In the year 2015 the region in Frankfurt was launched which has been the fastest growing international datacenter region ever for Amazon since then. AWS attracted most customers in the cloud market. Companies such as Netflix or Soundcloud moved almost their whole infrastructure to AWS. Like other public cloud providers Amazon offers services and software through their own marketplace.

2.3 Microsoft Azure

Microsoft is the market leader for operating systems and office software and is increasingly focusing on the delivery of its software as cloud services. With Microsoft Azure, IaaS and PaaS are offered on a cloud computing platform for enterprises. With O365, a bundle of software as a service (‘SaaS’) subscriptions are offered, including products such as Microsoft Office, Outlook or Skype, as well as productivity and collaboration tools which can be utilized directly from the cloud. The Azure marketplace also offers third-party software and services.

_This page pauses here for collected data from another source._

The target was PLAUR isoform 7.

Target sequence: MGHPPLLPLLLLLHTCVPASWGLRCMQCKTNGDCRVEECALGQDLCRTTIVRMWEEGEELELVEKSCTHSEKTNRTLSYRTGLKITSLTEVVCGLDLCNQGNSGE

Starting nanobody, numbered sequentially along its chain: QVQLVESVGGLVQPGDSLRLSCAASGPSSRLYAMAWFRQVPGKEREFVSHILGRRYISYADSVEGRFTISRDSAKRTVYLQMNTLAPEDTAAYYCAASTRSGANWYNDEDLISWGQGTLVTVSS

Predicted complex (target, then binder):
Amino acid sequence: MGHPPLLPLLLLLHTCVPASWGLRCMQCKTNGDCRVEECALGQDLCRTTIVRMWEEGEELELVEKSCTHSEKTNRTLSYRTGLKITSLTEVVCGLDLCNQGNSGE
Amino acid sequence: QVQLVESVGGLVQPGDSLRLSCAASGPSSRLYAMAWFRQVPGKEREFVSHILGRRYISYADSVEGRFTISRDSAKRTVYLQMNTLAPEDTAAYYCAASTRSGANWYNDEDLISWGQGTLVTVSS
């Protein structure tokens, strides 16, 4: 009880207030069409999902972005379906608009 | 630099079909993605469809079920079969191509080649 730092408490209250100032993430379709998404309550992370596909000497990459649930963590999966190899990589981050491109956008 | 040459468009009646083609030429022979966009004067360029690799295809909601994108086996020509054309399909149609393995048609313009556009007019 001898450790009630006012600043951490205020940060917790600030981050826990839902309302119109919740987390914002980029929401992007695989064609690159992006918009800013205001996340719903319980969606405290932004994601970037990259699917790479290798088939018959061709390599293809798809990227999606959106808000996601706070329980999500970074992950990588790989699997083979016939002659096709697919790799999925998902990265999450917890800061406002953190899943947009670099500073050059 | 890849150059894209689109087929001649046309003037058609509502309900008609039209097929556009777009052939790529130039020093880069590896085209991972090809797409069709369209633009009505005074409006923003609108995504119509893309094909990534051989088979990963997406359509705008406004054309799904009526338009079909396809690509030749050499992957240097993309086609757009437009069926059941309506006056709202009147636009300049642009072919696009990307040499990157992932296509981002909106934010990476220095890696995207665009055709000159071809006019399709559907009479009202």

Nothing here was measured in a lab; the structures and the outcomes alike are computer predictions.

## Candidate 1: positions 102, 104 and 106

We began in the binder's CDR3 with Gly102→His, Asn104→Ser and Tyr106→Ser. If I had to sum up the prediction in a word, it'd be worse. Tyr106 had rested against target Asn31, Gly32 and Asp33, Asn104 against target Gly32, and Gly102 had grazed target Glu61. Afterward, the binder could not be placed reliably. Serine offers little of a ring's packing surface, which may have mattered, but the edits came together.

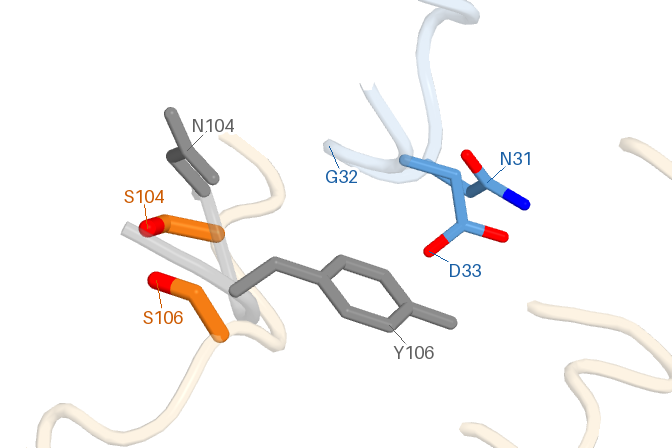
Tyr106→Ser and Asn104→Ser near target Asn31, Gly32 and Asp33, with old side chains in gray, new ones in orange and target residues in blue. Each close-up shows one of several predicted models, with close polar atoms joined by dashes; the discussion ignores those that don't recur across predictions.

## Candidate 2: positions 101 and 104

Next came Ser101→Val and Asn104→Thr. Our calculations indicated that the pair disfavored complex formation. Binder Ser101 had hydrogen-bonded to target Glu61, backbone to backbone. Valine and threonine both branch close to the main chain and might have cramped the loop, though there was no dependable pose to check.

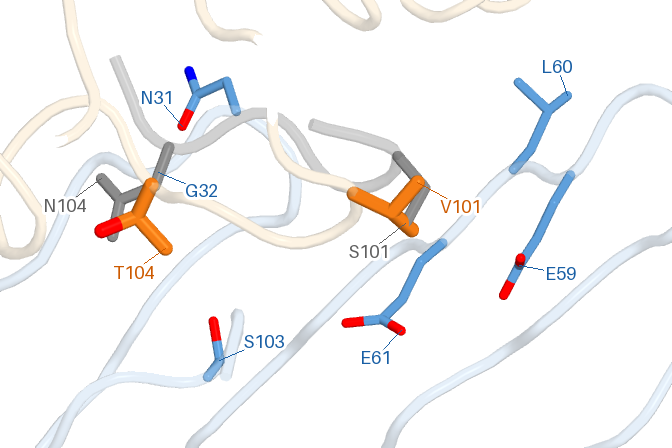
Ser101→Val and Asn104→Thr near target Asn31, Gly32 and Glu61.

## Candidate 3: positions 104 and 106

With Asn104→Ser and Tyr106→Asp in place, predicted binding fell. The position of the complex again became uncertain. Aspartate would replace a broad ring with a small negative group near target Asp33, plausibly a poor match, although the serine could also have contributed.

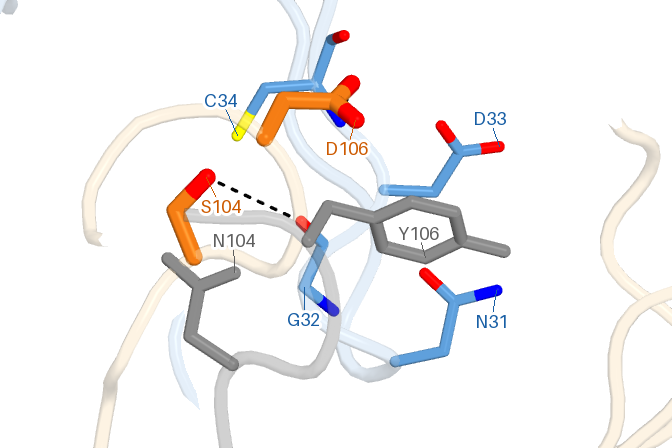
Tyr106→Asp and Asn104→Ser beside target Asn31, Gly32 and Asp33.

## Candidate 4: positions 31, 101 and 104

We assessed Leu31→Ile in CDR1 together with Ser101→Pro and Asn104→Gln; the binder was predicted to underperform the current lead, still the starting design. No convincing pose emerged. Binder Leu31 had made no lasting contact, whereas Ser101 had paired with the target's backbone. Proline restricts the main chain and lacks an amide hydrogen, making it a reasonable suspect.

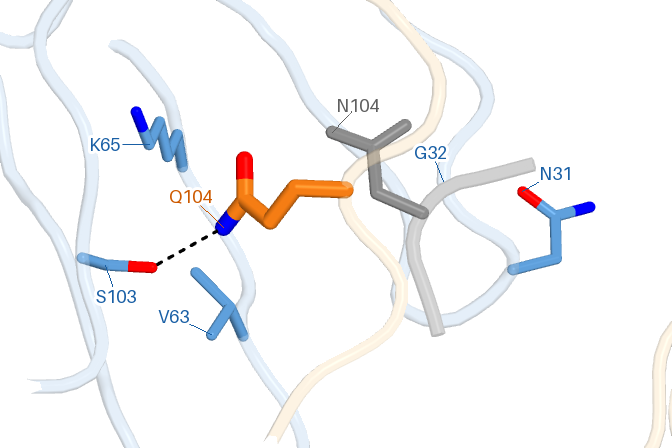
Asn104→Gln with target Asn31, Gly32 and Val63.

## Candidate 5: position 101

Microsoft operates several data center locations (‘regions’) all over the world. In Europe data centers are located in Ireland and in the Netherlands. Reacting to existing data security concerns and recent turbulences about the Safe Harbor Decision in the EU, Microsoft decided to build two new data centers in Germany lately. In these German data centers, customer data will be controlled and monitored on trust by T-Systems in the future. Microsoft Azure encompasses unified services which can seamlessly interoperate with other infrastructure services and components such as active directory services, Windows servers as well as their other SaaS offerings. Having an extensive service partner ecosystem and a longtime existing customer base which is familiar with the products, puts Microsoft in the status of being one of the leading cloud providers.

2.4 Google Cloud

Google offers various internet centric services such as Google Web Search, Docs, Gmail, YouTube, Google Chrome, Maps or the Android OS. The Google cloud platform includes IaaS and PaaS offerings. Data center locations are available in the U.S., Europe (Belgium) and Asia. Being the latest entrant into the public cloud market in the peer group, Google cloud offers the smallest service portfolio.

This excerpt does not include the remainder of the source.